Answer
a. $x\to-\infty, y\to-\infty$ and $x\to\infty, y\to-\infty$
b. $x=1,\pm2$, crosses the x-axis at $x=\pm2$, touches and turns around at $x=1$
c. $y=12$.
d. neither
e. See graph
Work Step by Step
Given the function $f(x)=-3(x-1)^2(x^2-4)$, we have:
a. The leading term is $-3x^4$ with a coefficient of $-3$ and an even power; thus $x\to-\infty, y\to-\infty$ and $x\to\infty, y\to-\infty$, and the end behaviors are that the curve will fall as $x$ increases (right end) and it will also fall as $x$ decreases (left end).

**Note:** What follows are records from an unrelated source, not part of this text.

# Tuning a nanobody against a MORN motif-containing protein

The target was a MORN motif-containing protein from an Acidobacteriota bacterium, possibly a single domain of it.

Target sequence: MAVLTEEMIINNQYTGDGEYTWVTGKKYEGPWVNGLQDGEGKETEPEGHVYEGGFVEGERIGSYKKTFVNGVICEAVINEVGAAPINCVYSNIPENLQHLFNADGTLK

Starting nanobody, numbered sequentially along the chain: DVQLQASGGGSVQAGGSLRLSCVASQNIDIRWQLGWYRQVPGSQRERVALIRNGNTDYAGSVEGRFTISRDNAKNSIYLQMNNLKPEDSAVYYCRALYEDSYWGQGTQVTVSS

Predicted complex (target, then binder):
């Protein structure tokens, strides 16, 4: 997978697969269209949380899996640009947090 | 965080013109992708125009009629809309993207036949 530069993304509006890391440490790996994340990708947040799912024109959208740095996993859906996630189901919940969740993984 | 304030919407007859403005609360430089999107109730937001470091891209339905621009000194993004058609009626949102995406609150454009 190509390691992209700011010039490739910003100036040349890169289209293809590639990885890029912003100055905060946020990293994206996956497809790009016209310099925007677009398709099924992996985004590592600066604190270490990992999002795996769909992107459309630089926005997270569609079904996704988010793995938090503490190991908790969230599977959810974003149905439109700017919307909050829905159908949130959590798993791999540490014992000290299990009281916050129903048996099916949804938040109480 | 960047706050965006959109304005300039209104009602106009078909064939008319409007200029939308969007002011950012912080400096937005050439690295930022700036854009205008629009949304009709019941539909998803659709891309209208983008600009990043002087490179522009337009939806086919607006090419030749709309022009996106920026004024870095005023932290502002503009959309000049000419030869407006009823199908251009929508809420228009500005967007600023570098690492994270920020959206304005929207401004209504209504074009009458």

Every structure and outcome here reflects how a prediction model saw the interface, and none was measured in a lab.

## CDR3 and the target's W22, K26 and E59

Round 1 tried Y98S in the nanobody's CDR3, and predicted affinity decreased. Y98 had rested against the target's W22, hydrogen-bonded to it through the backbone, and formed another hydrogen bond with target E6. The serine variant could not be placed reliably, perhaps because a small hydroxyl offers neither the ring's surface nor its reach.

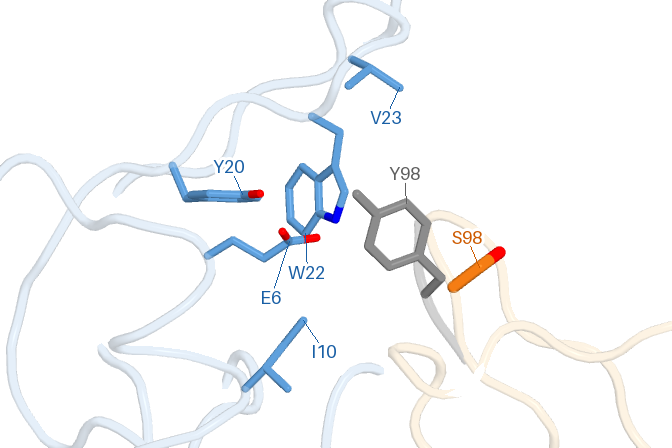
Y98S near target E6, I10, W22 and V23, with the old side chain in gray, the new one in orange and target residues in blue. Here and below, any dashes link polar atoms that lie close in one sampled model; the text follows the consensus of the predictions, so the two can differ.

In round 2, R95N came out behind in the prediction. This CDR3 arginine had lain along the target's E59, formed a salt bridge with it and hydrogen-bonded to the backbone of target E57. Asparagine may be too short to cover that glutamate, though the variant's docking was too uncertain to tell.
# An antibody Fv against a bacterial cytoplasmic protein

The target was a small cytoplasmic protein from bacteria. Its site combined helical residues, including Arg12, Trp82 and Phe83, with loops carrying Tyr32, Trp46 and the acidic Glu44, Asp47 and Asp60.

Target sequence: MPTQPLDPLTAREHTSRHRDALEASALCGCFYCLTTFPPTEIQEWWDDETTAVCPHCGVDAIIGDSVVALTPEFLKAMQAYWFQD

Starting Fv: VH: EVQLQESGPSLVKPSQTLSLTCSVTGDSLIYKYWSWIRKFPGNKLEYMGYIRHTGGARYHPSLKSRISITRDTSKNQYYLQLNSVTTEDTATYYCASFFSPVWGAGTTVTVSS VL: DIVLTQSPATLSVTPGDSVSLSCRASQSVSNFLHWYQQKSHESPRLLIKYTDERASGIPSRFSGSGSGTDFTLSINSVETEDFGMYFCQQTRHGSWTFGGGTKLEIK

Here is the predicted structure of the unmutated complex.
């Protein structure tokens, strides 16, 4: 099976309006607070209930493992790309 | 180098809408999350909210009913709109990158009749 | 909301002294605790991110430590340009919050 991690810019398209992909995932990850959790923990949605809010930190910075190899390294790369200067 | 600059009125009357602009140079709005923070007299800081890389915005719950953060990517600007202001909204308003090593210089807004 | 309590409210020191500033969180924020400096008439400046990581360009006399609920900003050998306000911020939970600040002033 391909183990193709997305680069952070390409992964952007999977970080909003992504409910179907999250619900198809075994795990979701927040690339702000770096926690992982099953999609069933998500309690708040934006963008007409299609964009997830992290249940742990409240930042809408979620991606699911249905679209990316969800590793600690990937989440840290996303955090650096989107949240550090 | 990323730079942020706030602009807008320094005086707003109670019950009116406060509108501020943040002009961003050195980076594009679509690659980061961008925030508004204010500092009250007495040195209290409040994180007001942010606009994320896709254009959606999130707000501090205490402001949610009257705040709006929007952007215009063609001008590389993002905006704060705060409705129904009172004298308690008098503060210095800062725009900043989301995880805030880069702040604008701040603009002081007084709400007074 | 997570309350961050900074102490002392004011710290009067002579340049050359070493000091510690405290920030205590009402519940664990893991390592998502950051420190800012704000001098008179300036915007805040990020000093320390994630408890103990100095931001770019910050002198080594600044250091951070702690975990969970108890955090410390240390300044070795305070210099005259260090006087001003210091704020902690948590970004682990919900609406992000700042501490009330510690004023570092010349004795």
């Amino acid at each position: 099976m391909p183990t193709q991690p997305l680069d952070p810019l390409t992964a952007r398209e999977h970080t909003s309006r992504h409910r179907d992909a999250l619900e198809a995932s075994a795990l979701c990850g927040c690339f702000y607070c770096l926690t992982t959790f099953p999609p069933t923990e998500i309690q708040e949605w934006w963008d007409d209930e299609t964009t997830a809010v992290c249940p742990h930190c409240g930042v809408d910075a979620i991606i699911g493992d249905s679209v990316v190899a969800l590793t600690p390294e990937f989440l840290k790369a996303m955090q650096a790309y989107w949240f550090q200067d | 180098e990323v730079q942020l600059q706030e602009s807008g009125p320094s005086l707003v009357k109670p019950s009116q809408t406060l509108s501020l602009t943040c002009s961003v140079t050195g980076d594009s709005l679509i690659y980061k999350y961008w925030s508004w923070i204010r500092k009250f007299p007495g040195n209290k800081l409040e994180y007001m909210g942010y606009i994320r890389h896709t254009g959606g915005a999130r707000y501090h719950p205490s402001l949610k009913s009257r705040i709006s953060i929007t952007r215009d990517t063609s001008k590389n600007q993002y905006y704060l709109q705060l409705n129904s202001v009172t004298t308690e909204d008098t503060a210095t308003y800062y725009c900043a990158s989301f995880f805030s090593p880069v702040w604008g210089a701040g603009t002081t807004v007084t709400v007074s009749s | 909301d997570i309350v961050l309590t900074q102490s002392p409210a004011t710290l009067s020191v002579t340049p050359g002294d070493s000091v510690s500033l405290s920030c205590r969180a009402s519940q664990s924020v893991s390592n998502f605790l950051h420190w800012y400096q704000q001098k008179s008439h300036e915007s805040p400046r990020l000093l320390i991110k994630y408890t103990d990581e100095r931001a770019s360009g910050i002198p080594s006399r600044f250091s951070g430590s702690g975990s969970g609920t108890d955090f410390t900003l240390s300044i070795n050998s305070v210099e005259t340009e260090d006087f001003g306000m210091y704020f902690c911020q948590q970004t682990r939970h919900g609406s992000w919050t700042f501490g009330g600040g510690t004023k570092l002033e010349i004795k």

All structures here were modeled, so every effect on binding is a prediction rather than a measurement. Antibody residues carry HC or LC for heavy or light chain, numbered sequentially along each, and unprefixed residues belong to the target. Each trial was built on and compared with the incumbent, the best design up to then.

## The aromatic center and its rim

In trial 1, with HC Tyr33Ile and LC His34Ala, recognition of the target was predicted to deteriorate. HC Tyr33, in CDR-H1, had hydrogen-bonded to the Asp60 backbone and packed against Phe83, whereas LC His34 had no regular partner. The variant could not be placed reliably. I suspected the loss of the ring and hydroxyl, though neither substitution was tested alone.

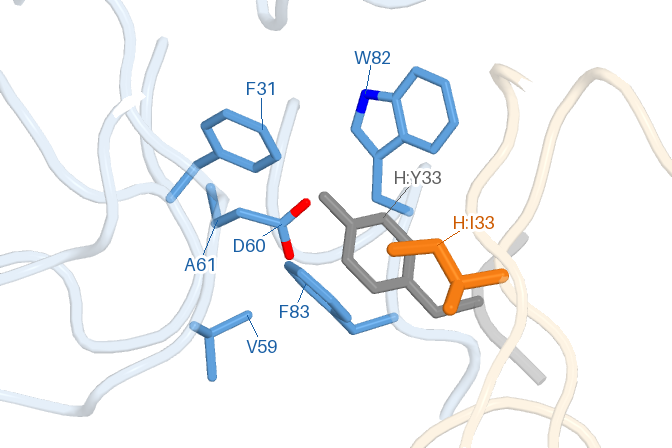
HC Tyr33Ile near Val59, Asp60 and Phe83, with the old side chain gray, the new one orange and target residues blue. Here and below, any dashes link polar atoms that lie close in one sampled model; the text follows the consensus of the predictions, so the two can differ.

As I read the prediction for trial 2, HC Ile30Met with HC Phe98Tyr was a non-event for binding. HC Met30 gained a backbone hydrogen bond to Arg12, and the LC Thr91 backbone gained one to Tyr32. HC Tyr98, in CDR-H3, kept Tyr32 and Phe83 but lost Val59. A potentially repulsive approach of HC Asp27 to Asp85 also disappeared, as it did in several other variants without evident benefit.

b. Factor the equation as $f(x)=-3(x-1)^2(x^2-4)=-3(x-1)^2(x+2)(x-2)$; thus the x-intercepts are $x=1,\pm2$ and the graph crosses the x-axis at $x=\pm2$ (odd multiplicity), but touches and turns around at $x=1$ (even multiplicity).

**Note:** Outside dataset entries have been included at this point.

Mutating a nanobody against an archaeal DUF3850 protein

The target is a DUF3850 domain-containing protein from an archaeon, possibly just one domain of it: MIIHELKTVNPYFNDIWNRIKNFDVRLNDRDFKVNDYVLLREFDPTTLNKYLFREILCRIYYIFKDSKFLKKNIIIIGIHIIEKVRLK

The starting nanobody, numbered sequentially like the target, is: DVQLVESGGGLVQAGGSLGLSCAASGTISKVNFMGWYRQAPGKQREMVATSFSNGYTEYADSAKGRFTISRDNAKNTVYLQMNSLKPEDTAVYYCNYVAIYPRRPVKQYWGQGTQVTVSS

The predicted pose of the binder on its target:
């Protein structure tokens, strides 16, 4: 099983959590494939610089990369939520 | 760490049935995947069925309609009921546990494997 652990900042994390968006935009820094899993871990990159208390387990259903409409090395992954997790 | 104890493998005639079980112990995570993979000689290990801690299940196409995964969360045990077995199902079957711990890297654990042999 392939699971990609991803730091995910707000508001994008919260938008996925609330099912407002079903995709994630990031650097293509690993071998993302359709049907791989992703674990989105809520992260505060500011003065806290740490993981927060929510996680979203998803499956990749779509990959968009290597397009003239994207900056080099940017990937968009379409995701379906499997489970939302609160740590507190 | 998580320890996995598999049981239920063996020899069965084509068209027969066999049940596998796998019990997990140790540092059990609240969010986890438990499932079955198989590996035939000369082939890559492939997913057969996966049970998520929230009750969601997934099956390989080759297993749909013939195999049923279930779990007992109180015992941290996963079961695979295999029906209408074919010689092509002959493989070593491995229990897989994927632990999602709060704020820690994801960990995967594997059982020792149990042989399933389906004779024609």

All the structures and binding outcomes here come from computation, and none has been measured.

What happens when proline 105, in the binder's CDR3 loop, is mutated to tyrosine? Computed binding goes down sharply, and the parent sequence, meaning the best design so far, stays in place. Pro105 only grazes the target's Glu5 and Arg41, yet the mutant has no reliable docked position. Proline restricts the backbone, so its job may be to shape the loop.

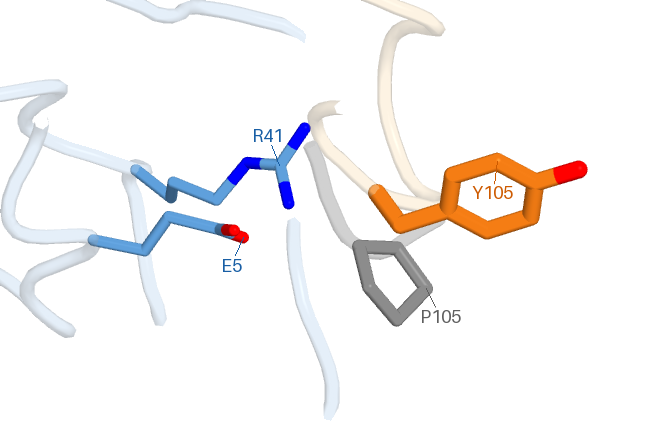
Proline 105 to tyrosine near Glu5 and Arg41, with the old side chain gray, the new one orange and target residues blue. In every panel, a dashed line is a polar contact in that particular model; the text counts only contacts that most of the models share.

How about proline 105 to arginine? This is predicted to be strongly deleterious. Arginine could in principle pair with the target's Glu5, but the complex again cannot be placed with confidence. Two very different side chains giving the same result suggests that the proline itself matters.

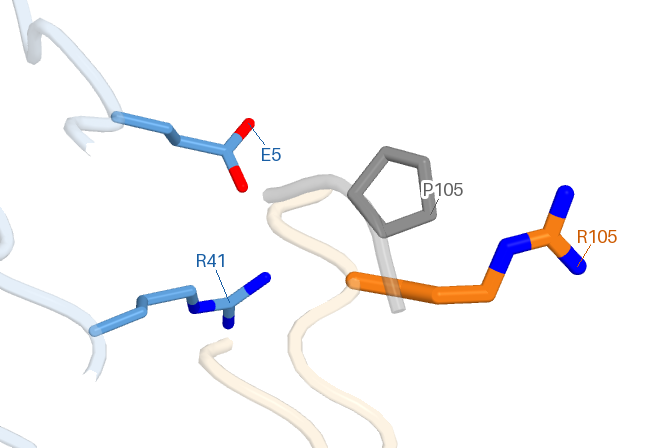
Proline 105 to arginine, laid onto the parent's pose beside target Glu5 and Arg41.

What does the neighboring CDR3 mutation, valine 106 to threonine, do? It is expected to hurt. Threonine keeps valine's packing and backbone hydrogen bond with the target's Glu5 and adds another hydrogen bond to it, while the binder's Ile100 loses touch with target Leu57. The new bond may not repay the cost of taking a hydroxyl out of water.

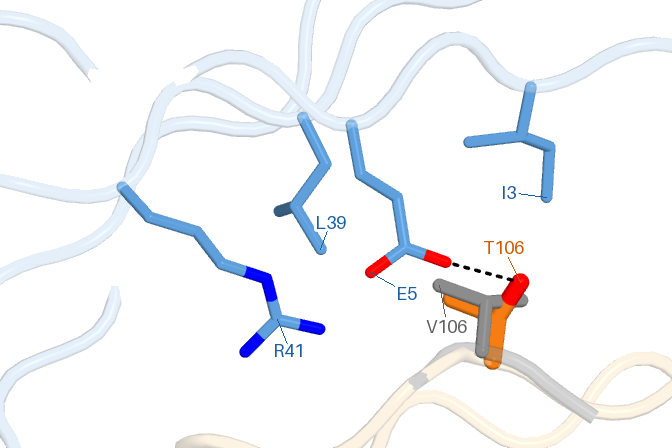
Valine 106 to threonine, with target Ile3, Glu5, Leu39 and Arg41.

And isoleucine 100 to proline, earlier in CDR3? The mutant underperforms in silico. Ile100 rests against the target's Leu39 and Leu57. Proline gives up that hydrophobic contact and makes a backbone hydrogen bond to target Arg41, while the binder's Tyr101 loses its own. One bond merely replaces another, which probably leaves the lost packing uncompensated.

c. We can find the y-intercept by letting $x=0$, which gives $y=12$.
d. Test $f(-x)= -3(-x-1)^2((-x)^2-4)=-3(x+1)^2(x^2-4)$. As $f(-x)\ne f(x)$ and $f(-x)\ne f(x)$, the graph is neither symmetric with respect to the y-axis nor with the origin.
e. See graph; as $n=4$, the maximum number of turning points will be $3$, which agrees with the graph.